Homepage of

Daan Crommelin

at CWI Amsterdam


Uncertainty Quantification and Data Assimilation (UQDA)



This course will take place in the fall semester of 2018 at the University of Amsterdam.

Uncertainty Quantification and Data Assimilation are concerned with two closely related questions. In Uncertainty Quantification (UQ), the central question is how to deal with uncertainties in mathematical models for simulation and prediction of complex phenomena. Examples are uncertainties about the initial state of a dynamical system, uncertain model input parameters, and model discrepancy (or model error).
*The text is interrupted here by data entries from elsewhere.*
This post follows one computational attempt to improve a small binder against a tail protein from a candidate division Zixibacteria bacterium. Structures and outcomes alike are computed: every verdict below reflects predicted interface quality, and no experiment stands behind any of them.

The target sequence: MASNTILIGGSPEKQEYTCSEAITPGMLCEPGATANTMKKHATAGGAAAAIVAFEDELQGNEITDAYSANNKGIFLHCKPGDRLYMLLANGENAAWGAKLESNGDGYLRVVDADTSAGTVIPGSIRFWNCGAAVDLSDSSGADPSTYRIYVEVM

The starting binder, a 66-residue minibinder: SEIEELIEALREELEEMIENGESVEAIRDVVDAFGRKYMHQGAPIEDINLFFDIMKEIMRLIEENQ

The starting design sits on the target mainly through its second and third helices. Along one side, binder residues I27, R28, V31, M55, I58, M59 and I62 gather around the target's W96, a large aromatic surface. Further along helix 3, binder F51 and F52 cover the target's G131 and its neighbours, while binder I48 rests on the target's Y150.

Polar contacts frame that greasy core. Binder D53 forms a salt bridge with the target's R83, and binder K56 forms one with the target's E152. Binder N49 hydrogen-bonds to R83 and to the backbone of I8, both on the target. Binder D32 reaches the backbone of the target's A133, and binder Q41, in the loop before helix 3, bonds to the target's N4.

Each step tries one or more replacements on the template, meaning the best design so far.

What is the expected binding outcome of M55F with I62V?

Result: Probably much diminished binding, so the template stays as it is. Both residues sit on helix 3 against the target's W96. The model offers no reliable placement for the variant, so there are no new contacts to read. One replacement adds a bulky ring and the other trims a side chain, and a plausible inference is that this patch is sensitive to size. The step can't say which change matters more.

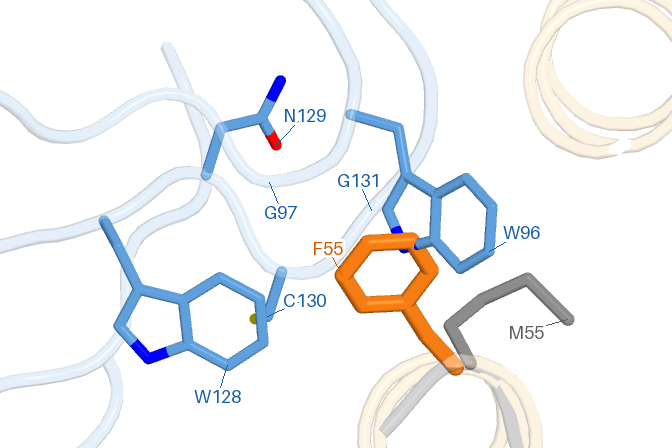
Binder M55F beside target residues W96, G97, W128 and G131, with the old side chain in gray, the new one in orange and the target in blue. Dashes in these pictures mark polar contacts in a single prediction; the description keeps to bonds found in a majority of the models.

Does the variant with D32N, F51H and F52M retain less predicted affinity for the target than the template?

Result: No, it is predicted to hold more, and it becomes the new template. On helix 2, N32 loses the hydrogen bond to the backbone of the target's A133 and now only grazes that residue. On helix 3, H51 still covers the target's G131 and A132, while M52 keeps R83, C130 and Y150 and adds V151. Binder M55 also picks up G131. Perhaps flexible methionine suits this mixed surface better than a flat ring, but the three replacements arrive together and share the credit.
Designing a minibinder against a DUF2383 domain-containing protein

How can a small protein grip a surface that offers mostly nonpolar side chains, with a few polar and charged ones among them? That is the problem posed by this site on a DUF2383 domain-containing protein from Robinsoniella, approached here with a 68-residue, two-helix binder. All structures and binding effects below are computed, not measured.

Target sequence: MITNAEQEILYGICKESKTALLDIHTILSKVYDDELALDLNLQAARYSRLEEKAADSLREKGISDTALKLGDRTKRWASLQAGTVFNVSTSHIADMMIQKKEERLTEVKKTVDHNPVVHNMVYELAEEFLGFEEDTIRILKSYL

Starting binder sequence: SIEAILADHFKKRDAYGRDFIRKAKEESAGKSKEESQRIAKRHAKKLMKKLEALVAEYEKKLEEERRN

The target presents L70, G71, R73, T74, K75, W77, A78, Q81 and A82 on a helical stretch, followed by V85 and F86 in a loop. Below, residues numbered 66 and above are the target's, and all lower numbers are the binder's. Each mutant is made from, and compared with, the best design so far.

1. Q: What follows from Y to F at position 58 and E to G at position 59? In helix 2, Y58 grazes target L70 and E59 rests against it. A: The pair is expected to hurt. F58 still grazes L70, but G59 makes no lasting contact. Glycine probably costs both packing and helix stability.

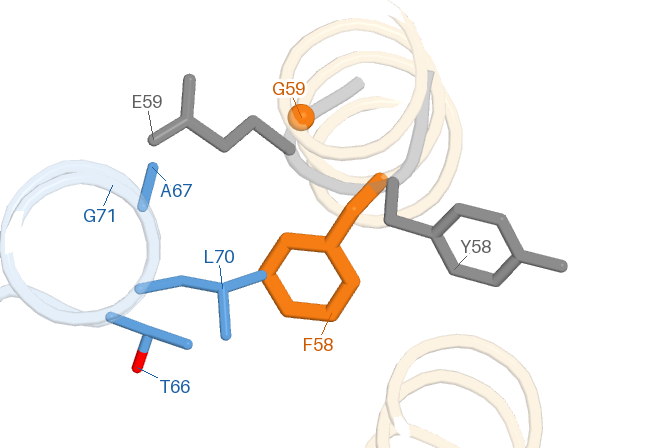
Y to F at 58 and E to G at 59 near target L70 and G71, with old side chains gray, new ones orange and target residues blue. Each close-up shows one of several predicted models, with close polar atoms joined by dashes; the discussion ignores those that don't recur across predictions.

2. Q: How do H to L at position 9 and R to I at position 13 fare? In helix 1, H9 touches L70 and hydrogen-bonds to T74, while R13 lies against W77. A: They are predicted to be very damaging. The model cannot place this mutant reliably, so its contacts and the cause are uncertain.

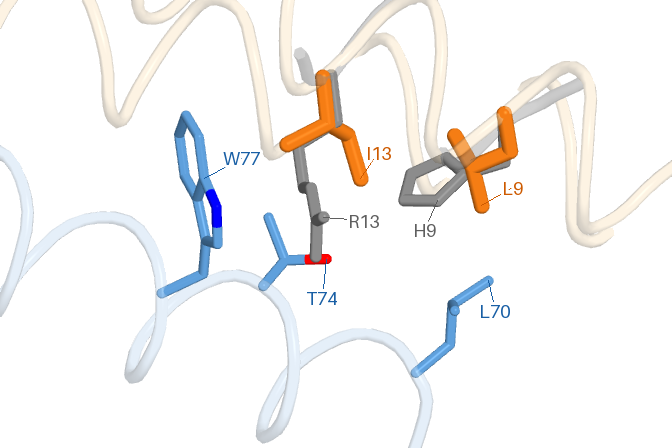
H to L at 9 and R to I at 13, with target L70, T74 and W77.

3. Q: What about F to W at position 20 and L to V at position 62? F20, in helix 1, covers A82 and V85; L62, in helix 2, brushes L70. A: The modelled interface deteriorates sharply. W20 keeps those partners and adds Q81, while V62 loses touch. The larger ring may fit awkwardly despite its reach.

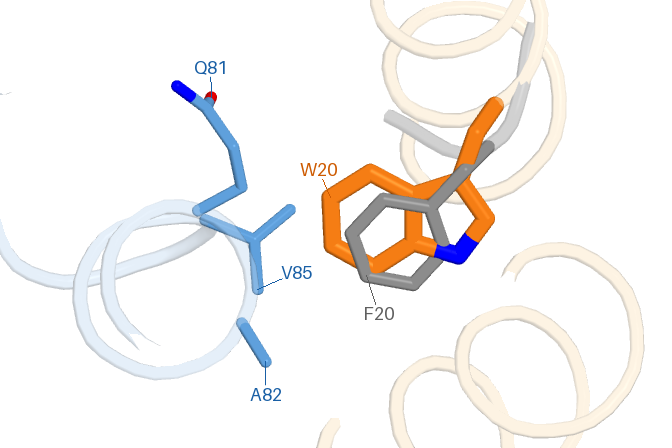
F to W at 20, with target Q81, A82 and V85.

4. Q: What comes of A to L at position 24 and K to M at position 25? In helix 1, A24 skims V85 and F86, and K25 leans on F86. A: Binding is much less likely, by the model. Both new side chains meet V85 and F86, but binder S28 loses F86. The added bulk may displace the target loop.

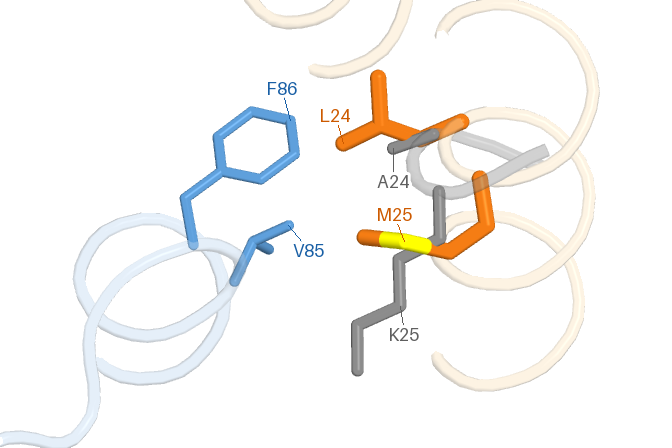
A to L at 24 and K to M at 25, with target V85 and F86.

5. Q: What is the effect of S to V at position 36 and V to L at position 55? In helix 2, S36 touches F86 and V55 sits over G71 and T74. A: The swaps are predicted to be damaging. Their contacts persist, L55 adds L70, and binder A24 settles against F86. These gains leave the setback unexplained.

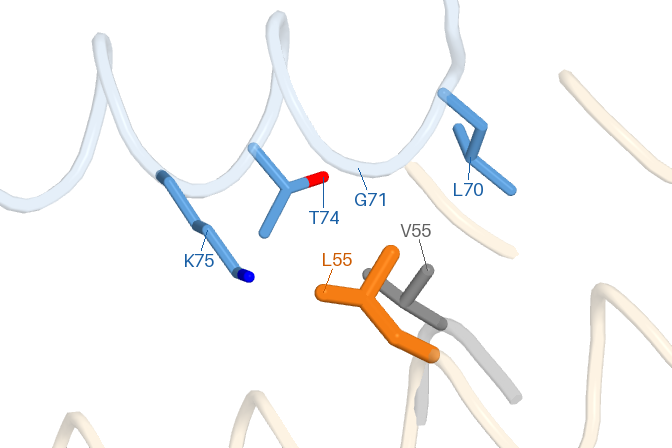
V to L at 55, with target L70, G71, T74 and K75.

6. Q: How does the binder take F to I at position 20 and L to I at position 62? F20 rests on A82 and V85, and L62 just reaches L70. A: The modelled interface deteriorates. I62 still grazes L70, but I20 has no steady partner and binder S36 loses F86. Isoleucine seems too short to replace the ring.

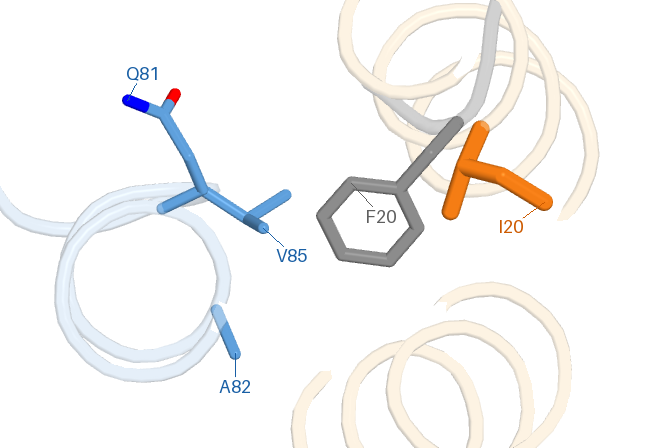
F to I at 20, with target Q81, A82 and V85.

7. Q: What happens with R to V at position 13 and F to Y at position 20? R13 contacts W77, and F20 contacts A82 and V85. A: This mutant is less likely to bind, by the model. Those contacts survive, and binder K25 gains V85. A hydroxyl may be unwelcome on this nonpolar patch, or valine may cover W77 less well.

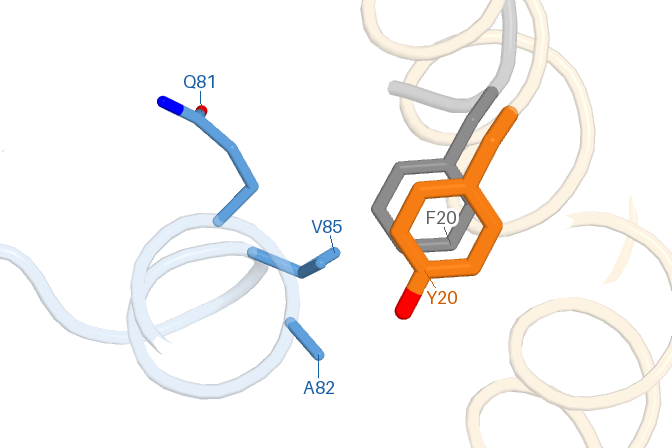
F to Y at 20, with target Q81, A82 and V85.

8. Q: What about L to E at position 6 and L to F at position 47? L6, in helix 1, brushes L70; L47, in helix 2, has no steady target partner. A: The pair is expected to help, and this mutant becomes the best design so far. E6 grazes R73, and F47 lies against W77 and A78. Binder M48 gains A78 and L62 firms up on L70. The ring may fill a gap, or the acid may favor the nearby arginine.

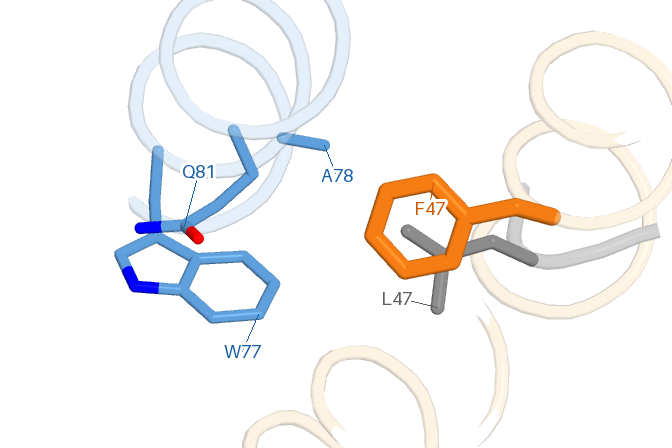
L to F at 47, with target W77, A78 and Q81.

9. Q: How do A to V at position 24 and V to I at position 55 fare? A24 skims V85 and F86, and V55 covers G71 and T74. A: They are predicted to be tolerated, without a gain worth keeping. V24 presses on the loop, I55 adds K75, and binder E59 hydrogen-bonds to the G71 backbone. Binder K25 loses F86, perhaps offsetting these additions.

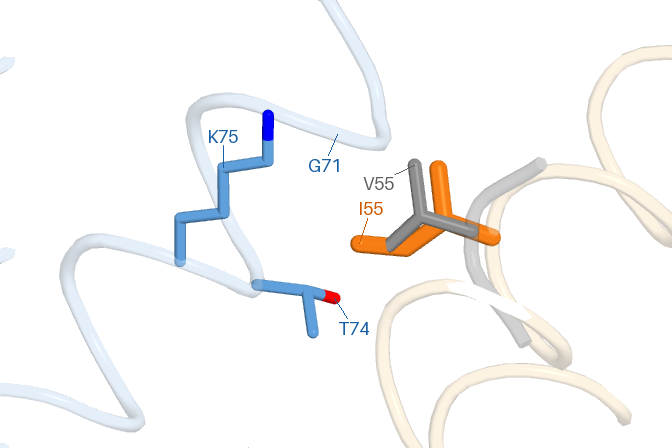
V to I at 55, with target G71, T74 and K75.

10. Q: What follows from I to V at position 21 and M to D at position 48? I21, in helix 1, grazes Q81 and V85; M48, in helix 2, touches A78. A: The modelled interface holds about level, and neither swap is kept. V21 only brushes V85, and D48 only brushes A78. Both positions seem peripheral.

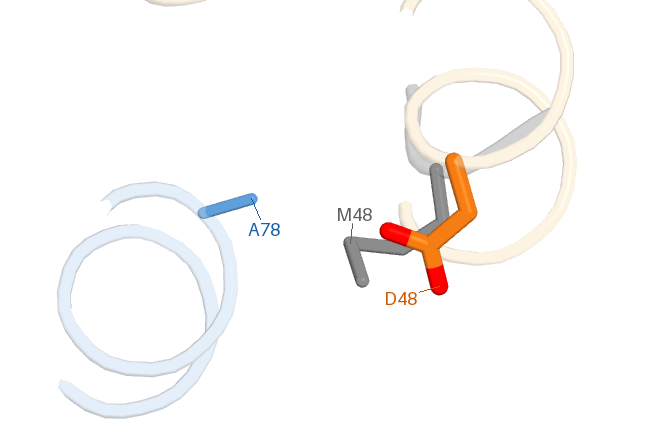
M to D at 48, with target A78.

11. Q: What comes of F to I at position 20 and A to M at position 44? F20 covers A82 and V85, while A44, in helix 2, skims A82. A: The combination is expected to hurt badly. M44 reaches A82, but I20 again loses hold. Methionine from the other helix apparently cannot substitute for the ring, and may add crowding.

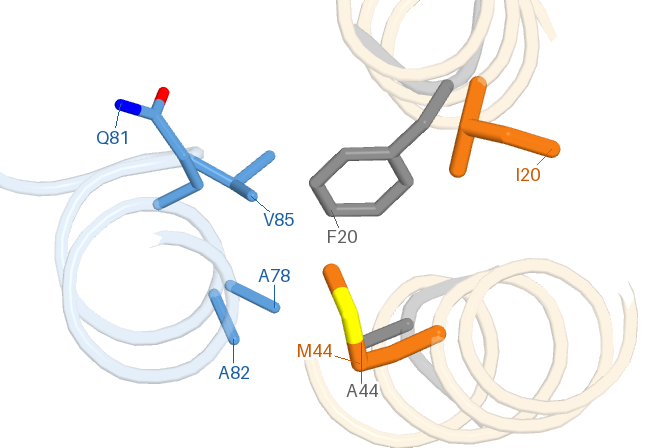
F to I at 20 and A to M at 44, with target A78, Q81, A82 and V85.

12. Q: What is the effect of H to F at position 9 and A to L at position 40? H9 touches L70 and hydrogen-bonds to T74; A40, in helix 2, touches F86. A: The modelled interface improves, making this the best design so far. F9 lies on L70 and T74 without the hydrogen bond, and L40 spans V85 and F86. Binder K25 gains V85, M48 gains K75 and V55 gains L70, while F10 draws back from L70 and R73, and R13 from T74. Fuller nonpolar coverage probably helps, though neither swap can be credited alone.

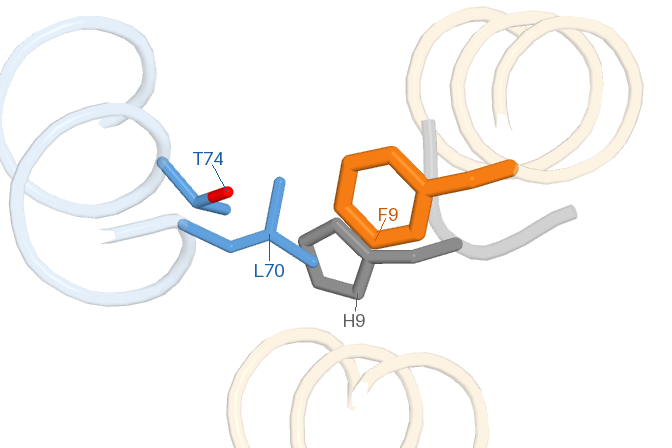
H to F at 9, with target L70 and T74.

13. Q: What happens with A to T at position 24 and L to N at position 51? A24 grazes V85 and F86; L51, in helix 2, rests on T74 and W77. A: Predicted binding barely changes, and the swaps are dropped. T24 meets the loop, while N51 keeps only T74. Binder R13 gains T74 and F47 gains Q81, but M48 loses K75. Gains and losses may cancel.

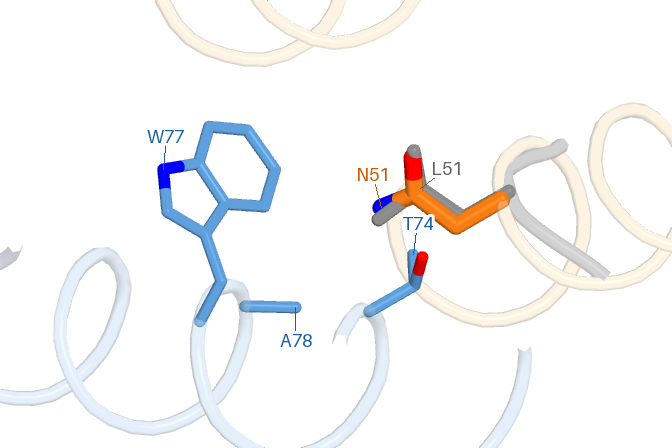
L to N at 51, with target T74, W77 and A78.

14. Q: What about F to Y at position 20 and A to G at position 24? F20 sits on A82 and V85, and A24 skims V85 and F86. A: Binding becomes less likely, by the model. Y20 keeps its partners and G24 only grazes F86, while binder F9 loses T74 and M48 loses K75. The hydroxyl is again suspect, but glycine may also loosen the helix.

Quantifying these uncertainties and assessing their propagation into model prediction uncertainties are key topics. A prototypical problem is to characterize the probability distribution of a model output variable given the distribution of an input parameter, and to do so in an efficient manner. To this end, methods such as stochastic Galerkin, polynomial chaos expansion and stochastic collocation have been developed.

For Data Assimilation (DA), the main question is how to incorporate data (e.g. from physical measurements) in models in a suitable way, in order to improve model predictions and quantify prediction uncertainty. Here, the focus is on the prediction of nonlinear dynamical systems (the classical application example being weather forecasting). The main techniques developed to approach this question are variational data assimilation, Kalman filtering and particle filtering.

UQ and DA are both very active areas of research and have relevance for a wide range applications including biology, climate science and engineering. Both involve a modern combination of elements from dynamical systems, numerical analysis, probability and statistics.

The focus of this course will be on the mathematical techniques and methodologies developed for UQ and DA. We will cover a selection of the following topics: Stochastic Galerkin method, polynomial chaos expansion, stochastic collocation, sparse grids and quadrature, surrogate modeling techniques, sensitivity analysis, Sobol indices, model calibration, Kalman filter, variational data assimilation, particle filter, ensemble Kalman filter.

Literature: Dongbin Xiu, Numerical Methods for Stochastic Computations. A Spectral Method Approach. Princeton University Press, 2010.

The course starts on Wednesday 5 September 2018. Consult the time table in Datanose for time and location details.